### Collected data
....

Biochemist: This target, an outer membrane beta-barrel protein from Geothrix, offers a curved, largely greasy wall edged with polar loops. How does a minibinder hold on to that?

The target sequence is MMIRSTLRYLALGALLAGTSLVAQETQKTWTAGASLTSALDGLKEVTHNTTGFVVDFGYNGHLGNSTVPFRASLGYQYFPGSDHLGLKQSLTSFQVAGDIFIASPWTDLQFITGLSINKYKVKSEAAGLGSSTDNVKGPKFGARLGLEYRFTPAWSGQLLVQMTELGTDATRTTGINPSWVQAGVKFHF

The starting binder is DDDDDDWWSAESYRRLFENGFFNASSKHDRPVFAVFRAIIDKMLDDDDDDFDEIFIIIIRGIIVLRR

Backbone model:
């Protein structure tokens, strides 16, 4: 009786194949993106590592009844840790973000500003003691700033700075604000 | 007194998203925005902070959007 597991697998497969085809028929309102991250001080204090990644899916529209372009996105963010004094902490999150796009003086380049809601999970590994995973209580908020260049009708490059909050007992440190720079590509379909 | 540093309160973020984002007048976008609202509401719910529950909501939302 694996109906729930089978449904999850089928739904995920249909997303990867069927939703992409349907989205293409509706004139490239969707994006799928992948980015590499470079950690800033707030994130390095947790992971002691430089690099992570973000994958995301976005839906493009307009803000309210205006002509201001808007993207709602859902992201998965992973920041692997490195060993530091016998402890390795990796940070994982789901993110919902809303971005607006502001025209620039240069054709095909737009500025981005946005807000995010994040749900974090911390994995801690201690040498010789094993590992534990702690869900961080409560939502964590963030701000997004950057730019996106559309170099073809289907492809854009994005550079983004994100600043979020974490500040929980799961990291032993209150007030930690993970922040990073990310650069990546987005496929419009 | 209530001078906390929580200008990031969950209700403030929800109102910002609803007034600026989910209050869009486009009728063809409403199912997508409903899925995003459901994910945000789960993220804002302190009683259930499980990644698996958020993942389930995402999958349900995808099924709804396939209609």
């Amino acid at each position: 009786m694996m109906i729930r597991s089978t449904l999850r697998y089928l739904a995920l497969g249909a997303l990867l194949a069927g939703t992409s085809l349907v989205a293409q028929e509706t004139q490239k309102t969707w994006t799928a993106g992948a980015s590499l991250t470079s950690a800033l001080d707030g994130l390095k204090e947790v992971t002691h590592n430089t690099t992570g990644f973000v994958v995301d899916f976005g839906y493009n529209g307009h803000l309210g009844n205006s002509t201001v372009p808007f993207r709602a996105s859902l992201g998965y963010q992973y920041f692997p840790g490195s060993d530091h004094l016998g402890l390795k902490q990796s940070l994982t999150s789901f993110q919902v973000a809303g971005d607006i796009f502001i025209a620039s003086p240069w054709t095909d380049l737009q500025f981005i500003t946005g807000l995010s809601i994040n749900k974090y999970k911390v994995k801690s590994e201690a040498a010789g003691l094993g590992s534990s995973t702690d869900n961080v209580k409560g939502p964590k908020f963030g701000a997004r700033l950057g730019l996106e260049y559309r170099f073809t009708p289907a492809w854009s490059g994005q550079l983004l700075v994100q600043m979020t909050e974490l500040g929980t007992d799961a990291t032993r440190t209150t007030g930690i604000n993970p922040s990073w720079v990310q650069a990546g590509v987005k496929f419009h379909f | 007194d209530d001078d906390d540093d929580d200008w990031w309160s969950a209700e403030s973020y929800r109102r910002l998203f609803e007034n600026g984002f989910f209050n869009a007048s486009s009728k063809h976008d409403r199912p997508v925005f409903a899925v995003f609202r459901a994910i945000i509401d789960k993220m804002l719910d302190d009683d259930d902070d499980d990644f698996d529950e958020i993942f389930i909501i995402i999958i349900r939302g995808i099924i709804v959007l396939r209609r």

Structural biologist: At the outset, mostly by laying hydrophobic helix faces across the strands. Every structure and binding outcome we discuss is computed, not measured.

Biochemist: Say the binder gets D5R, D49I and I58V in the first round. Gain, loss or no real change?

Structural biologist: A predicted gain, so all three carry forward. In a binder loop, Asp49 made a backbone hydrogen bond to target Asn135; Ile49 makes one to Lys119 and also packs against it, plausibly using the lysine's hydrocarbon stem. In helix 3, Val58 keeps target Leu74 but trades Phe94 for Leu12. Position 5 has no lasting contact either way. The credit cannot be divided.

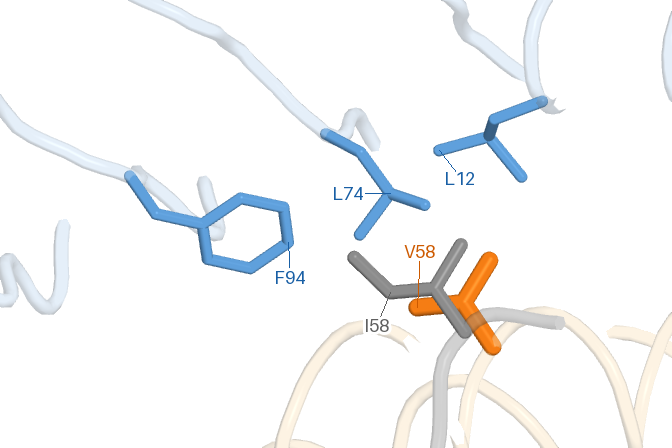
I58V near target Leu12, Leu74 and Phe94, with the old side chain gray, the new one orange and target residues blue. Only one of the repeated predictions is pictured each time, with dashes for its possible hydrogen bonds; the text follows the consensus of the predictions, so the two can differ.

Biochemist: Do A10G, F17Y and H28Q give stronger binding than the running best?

....

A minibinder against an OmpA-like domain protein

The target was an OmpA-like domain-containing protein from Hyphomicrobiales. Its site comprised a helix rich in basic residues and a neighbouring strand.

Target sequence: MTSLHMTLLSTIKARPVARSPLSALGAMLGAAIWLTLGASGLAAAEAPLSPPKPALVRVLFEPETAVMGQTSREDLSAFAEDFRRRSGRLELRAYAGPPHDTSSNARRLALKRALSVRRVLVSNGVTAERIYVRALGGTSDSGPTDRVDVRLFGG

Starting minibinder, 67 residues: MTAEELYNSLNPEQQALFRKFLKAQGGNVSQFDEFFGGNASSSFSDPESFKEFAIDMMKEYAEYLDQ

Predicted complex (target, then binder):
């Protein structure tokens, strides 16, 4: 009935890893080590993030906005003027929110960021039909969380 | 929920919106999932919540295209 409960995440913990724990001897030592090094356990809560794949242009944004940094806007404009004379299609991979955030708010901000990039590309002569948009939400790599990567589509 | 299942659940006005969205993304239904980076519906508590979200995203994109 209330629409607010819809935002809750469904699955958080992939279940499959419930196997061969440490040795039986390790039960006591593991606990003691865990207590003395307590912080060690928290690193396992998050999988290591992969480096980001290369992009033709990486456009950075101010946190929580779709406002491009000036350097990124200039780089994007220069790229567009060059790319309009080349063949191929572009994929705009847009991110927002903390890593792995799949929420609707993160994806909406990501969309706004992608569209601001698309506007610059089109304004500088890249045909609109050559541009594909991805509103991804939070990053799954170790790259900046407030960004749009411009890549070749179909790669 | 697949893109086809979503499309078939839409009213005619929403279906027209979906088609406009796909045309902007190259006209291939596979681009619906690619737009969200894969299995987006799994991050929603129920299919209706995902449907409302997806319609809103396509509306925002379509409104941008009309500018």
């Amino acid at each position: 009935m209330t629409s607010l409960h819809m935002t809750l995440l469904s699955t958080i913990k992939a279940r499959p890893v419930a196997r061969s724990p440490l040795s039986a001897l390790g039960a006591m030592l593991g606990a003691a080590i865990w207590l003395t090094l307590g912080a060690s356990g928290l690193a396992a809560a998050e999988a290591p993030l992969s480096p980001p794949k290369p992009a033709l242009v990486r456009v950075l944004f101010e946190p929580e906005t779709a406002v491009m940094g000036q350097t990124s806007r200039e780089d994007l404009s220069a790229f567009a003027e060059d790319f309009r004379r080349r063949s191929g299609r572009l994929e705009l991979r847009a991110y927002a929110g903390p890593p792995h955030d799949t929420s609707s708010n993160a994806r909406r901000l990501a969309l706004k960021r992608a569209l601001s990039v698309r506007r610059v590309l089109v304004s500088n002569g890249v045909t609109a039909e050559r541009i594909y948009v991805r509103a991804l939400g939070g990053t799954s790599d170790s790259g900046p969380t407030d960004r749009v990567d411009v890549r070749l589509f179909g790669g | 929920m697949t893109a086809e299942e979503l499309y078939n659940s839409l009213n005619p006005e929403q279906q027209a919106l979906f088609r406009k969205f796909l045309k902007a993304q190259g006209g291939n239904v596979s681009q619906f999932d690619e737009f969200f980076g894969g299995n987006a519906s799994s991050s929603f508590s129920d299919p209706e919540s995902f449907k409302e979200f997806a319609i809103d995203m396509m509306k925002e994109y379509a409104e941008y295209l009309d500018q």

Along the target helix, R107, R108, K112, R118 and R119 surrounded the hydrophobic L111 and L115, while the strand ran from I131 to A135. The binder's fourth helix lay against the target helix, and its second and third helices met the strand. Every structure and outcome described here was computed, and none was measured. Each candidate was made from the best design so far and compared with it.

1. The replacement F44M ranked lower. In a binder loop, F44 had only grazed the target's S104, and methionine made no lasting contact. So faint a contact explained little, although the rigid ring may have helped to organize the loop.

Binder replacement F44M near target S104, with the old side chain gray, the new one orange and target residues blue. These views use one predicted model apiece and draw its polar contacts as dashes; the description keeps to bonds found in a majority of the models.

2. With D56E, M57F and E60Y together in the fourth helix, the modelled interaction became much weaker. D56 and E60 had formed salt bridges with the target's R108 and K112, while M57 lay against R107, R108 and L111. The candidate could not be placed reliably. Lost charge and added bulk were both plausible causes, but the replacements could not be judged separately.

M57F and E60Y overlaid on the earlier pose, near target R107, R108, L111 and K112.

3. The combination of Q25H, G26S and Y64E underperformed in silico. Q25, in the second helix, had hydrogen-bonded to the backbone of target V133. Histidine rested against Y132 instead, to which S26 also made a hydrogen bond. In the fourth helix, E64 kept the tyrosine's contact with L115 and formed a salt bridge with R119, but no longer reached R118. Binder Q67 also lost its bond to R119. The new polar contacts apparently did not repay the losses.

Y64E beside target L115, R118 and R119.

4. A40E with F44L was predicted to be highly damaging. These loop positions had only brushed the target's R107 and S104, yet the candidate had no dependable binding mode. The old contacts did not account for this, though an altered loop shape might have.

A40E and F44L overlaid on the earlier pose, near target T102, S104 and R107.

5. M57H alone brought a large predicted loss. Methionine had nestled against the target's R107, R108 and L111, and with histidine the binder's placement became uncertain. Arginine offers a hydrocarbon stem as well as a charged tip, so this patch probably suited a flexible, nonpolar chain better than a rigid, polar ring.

....

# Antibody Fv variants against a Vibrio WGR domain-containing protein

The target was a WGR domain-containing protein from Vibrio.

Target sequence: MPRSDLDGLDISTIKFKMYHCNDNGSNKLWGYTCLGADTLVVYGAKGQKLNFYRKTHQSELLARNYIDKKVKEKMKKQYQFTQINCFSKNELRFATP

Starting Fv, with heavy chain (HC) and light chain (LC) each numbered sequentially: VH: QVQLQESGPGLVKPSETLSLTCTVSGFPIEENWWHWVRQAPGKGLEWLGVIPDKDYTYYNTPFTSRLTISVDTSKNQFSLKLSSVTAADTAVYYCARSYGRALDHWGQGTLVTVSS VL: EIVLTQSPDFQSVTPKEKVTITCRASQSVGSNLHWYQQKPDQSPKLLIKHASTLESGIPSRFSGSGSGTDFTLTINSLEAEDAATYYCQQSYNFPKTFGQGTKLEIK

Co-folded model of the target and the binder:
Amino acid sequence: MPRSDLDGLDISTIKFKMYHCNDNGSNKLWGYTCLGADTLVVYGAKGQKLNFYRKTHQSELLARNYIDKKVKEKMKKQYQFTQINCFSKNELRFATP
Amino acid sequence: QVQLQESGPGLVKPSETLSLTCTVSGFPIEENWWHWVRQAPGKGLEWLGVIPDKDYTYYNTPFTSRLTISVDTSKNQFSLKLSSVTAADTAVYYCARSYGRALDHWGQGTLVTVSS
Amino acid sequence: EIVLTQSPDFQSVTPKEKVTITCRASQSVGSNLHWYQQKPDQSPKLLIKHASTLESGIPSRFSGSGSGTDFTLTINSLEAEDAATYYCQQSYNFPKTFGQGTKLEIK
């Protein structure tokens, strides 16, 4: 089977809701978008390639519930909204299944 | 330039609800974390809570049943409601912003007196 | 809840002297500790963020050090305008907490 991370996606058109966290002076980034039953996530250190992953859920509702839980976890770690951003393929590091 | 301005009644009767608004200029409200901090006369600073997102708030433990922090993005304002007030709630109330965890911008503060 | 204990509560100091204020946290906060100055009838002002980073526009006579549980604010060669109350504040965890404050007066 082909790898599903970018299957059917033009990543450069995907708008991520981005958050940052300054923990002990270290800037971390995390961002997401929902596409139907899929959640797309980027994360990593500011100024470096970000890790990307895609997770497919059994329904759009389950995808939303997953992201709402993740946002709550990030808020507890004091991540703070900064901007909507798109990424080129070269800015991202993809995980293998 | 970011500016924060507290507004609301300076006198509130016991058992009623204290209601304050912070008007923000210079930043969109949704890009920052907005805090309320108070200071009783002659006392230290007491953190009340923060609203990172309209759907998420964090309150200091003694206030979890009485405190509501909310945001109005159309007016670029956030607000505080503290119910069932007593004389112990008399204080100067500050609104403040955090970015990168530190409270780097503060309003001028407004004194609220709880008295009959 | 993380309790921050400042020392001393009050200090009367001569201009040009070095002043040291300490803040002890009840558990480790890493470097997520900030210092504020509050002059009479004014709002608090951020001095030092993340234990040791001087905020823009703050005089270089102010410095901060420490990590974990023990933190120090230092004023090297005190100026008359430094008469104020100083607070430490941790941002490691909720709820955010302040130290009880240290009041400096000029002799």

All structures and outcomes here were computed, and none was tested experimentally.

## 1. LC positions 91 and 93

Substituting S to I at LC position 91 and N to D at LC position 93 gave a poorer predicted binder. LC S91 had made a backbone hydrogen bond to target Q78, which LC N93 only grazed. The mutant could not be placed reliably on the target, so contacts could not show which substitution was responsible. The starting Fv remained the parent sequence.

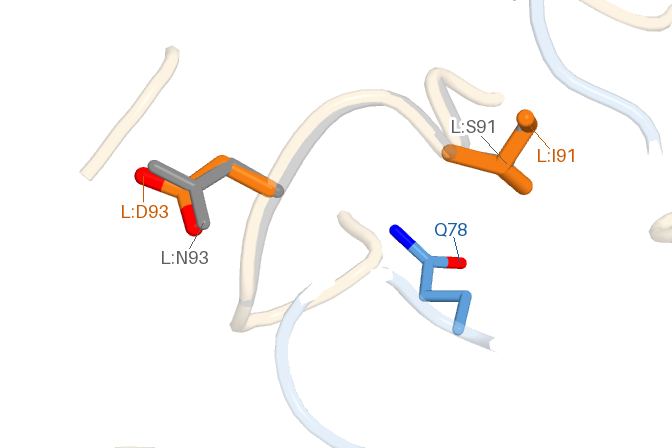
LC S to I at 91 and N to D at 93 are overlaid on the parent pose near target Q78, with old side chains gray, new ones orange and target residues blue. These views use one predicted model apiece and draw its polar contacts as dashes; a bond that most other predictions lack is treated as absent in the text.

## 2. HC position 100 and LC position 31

....

### WHAT YOU WILL DO
Within the data above, count the lines that contain the string "fourth"; the reply is the number alone.

### EXERCISE OUTPUT
3